In a year already full of film and TV releases, there’s still much to come. For the fall and winter months, streamers and traditional broadcast networks are locked in an original content race — all looking to command eyeballs and bump up audience numbers in an already overstuffed industry. The Crown returns in November for its fifth season, while The Walking Dead will wrap its 12-year run with a final series starting Oct. 2. There will also be lots of new shows for media-hungry TV fans. Here, CBC News has compiled some of the buzziest — and some of the lesser known — shows coming out later this year. 

Now here’s some good news to start your Thursday: When Zenaida Saldanha and her family arrived on P.E.I. from Dubai in October 2019, her neighbours welcomed them at the Charlottetown airport, then took the family back to the home they had bought. Saldanha and her husband had met their new neighbours during the house-shopping process a few months earlier. “There was a great friendship developed in that short period of time,” she said. Saldanha is one of many Islanders who will be sharing stories on social media this week about acts of kindness from neighbours, using the hashtag #PEIgoodneighbours. It’s part of an initiative called P.E.I. Neighbour Week, organized by the P.E.I. Community Navigators — a group that provides assistance to newcomers settling in rural communities on the Island. Read more on this story here.

Opinion: The James Smith Cree Nation tragedy reveals the critical need for First Nations-led policing

The tragedy in the James Smith Cree Nation has opened our eyes to the utter lack of safety provided to First Nations people on-reserve, writes Andre Bear. Read the column here.

Front Burner: The sordid saga of Hunter Biden’s laptop

You’ve probably heard about Hunter Biden’s laptop.

The laptop and the trove of data on it belonging to U.S. President Joe Biden’s youngest son first surfaced publicly just weeks before the 2020 presidential election. At the time, it was largely discredited as foreign meddling and a disinformation campaign intended to sway the presidential race.

Since then, several media outlets have verified that at least some of the data on the laptop is real. Meanwhile, the laptop has taken on a life of its own. Depending who you ask, it’s either a distraction, or the key to unlocking untold stories of political corruption and shady dealings overseas. 

New York Magazine journalists Olivia Nuzzi and Andrew Rice spent six-months looking into the laptop: what’s on it, the cast of characters responsible for its public release, and the legal investigations that have followed.

Front Burner28:00The sordid saga of Hunter Biden’s laptop

Today in history: September 22

1862: During the U.S. Civil War, President Abraham Lincoln issues the preliminary Emancipation Proclamation, stating that if rebel states did not end the fighting and rejoin the Union by Jan. 1, 1863, all slaves in the rebellious states would be free. 

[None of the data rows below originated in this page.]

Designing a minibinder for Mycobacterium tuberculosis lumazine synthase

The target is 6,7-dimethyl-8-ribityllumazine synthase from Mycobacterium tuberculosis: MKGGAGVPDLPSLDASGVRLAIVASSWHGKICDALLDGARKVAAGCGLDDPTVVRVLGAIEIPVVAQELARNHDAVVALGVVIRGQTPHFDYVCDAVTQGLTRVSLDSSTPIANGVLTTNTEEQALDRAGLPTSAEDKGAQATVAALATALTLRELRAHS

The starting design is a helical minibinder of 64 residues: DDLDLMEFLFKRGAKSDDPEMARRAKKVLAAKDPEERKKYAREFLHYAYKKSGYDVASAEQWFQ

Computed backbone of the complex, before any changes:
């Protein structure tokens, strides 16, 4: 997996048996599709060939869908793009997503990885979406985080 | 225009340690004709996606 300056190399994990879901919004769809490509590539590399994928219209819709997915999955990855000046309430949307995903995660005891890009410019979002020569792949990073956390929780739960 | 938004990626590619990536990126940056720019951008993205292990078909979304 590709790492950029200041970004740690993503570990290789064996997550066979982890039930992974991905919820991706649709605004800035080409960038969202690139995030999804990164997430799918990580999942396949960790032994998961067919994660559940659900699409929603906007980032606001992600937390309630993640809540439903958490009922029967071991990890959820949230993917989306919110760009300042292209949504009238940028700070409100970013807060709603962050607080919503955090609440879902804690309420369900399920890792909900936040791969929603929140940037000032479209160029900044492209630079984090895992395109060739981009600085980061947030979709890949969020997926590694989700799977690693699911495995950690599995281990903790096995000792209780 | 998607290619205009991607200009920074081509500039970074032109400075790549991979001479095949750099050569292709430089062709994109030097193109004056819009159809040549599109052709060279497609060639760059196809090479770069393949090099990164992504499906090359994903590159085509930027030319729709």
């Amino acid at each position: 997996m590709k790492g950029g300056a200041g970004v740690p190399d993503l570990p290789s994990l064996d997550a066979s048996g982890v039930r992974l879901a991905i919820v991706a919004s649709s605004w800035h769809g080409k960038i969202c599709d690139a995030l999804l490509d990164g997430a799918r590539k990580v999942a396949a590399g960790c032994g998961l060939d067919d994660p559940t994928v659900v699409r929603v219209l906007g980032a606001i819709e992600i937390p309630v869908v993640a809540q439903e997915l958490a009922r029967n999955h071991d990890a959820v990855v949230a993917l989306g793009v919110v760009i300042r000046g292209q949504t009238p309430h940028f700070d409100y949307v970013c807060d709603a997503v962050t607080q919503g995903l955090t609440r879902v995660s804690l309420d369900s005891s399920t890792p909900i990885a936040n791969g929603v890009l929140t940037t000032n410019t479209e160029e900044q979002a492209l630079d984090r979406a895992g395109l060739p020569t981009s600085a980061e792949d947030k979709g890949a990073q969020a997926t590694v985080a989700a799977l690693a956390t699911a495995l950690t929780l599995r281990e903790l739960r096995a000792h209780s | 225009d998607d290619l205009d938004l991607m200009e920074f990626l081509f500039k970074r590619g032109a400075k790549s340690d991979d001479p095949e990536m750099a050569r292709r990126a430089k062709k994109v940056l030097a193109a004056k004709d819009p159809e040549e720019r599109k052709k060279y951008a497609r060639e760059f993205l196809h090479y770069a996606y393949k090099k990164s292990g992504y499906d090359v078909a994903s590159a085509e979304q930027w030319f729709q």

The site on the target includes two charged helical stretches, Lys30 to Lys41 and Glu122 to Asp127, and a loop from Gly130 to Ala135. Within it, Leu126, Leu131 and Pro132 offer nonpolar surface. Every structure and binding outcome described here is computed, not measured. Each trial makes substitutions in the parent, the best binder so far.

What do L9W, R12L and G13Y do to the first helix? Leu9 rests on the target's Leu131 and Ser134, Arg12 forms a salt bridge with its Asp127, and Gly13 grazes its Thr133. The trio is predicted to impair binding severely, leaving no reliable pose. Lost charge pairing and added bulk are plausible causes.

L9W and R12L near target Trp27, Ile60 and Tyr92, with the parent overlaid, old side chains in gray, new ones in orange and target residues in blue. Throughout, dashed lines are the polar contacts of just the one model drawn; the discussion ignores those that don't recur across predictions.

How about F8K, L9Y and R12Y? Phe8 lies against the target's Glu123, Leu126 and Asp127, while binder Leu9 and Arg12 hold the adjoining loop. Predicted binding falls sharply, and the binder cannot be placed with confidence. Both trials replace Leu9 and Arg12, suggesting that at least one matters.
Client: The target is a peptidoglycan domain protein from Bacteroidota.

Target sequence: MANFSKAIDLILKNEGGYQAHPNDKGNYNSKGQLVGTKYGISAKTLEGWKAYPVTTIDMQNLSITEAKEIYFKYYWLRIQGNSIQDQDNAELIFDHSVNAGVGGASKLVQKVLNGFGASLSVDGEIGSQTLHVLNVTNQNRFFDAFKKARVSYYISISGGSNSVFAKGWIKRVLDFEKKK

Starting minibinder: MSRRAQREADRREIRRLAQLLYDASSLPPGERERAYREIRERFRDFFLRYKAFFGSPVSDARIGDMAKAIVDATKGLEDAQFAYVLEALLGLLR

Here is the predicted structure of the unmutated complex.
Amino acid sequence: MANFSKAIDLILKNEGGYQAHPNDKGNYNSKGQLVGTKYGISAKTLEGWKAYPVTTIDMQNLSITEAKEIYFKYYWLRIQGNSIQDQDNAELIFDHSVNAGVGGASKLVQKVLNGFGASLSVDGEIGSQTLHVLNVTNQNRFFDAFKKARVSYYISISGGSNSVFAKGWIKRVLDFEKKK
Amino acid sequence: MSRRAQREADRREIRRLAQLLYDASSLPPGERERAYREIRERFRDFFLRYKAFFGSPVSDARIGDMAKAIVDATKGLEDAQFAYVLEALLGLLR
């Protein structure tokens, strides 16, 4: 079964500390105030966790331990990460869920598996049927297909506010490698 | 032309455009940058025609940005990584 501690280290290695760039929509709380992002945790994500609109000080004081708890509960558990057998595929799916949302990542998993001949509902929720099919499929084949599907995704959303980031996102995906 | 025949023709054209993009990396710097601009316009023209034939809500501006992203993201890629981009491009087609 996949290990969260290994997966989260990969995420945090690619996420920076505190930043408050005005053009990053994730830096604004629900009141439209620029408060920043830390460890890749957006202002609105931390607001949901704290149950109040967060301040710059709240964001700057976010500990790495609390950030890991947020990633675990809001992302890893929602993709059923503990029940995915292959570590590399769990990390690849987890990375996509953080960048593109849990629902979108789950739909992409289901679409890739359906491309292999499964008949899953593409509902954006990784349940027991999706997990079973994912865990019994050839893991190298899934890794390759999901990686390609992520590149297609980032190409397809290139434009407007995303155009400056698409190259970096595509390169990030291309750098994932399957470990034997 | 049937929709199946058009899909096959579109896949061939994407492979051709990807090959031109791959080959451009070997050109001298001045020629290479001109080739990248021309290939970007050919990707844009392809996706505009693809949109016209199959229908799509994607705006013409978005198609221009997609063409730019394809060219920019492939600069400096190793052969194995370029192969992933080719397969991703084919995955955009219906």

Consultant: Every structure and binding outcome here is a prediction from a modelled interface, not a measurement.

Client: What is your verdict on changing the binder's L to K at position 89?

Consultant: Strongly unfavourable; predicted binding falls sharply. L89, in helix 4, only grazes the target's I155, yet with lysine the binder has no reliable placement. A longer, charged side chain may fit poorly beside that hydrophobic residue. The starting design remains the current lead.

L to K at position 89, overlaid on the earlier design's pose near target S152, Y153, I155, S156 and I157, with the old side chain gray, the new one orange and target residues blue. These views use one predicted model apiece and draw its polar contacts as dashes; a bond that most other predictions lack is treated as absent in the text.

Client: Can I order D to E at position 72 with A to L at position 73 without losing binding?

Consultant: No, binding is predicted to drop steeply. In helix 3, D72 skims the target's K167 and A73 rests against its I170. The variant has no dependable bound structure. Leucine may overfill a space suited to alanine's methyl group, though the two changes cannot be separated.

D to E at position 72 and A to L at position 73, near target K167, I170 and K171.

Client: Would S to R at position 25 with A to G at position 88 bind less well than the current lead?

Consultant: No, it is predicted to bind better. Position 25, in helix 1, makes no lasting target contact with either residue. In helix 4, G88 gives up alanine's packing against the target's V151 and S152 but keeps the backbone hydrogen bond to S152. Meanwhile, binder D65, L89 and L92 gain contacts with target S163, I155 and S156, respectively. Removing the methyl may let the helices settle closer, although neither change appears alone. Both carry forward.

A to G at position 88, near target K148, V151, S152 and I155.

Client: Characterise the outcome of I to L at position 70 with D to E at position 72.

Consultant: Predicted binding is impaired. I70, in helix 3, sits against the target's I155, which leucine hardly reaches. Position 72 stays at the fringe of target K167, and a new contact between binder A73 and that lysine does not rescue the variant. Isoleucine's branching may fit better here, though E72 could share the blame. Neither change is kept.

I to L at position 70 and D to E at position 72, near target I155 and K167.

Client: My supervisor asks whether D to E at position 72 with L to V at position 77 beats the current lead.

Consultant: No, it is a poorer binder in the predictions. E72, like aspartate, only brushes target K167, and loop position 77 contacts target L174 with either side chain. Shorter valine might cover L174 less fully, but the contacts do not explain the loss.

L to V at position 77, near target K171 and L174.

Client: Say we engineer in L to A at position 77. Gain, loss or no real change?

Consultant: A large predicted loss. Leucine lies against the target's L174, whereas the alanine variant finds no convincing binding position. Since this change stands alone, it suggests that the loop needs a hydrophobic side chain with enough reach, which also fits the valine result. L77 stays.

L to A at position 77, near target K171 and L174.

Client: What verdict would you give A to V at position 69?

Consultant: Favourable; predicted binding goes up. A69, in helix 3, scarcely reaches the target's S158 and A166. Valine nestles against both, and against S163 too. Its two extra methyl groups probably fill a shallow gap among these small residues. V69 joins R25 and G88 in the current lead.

1930: Amid the economic hardship of the Great Depression, the government of R.B. Bennett brings in the Unemployment Relief Act, providing $20 million for public works.

1956: Montreal’s Sam Etcheverry and Hal Patterson set a CFL record by combining on a 109-yard pass completion against the visiting Hamilton Tiger-Cats. The mark has since been tied twice.

1988: The federal government announces a formal apology and a $300-million compensation package for the 22,000 Japanese-Canadians interned during the Second World War.